Since 2020 ASHRAE has recommended upgrading filtration to MERV 13 or higher to mitigate the spread of Covid-19 as well as other viruses and bacteria. But many commercial HVAC systems aren’t designed to accommodate high-MERV filters, which can increase pressure drop and reduce airflow. PJM can help clients determine the highest MERV rating possible for their existing system, and in some cases can make system modifications to allow higher-efficiency filters to be used or help relieve the negative effects of higher-MERV filtration.


MERV 1-4 – Residential and light commercial filters with minimal filtering ability.
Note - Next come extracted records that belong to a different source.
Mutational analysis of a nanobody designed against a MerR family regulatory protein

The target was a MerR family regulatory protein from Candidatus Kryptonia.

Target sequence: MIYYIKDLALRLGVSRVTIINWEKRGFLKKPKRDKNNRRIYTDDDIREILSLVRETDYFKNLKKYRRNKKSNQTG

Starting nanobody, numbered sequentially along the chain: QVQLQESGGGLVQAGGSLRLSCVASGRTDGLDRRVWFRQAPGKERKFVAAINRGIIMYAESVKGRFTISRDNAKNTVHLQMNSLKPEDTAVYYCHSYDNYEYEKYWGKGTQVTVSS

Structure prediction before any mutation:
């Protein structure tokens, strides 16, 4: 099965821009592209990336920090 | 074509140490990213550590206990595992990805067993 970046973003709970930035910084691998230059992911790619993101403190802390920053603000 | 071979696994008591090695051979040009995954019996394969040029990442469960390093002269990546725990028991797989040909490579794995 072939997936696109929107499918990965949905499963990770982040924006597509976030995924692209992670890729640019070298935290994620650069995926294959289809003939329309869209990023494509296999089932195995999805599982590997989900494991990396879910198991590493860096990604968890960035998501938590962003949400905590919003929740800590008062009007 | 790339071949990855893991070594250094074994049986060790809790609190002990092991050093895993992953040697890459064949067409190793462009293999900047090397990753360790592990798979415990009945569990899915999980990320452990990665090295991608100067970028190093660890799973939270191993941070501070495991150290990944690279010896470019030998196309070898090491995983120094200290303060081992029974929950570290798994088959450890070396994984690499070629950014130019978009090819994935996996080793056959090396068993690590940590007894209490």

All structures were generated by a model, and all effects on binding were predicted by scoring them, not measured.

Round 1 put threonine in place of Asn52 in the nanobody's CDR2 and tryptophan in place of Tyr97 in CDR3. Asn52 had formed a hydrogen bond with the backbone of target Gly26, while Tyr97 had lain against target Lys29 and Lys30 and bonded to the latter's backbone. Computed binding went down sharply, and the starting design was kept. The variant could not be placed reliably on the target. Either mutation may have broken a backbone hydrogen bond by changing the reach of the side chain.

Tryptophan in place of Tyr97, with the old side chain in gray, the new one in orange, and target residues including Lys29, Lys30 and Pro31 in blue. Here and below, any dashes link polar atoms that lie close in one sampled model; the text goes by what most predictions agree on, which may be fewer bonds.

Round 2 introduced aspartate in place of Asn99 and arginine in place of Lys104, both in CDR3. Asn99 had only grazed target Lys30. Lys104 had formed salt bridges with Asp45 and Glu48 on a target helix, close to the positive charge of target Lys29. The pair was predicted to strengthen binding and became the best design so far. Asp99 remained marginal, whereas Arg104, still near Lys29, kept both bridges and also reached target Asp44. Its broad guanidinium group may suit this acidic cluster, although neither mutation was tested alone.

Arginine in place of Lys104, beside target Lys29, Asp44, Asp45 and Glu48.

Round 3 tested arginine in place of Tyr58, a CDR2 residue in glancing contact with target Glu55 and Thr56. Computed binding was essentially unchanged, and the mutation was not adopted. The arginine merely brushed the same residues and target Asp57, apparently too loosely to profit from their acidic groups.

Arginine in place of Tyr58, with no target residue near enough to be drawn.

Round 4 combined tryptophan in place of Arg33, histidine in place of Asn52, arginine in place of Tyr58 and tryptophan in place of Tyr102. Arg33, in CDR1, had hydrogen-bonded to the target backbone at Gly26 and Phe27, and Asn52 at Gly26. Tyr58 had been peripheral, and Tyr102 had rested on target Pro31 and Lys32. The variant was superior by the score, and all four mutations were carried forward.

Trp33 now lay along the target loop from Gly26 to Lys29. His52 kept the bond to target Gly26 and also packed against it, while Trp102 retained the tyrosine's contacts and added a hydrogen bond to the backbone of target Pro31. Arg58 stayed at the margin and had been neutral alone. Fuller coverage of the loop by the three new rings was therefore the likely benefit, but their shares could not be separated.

Can trap particles 10 microns and above.


MERV 5-8 – A better choice for residential use, commonly used in commercial settings and industrial workplaces. Capable of capturing particles as small as 3 microns (mold spores, dust mite debris, pet dander).


MERV 9-12 – Capable of filtering particles of 1 to 3 microns such as Legionella, humidifier dust, lead dust. The best option for residential, mostly used in commercial and industrial applications.


MERV 13-16 – Preferred for most hospital and healthcare applications, superior choice for commercial buildings. A MERV 16 filter captures 95-99% of particles spanning the full test range including bacteria and tobacco smoke.


MERV 17-20 – Used in pharmaceutical, electronics manufacturing, clean rooms, hazardous materials and nuclear applications, these filters are capable of filtering 99.97-99.9999% of particles including viruses, radon, and carbon dust. Impractical for typical HVAC systems.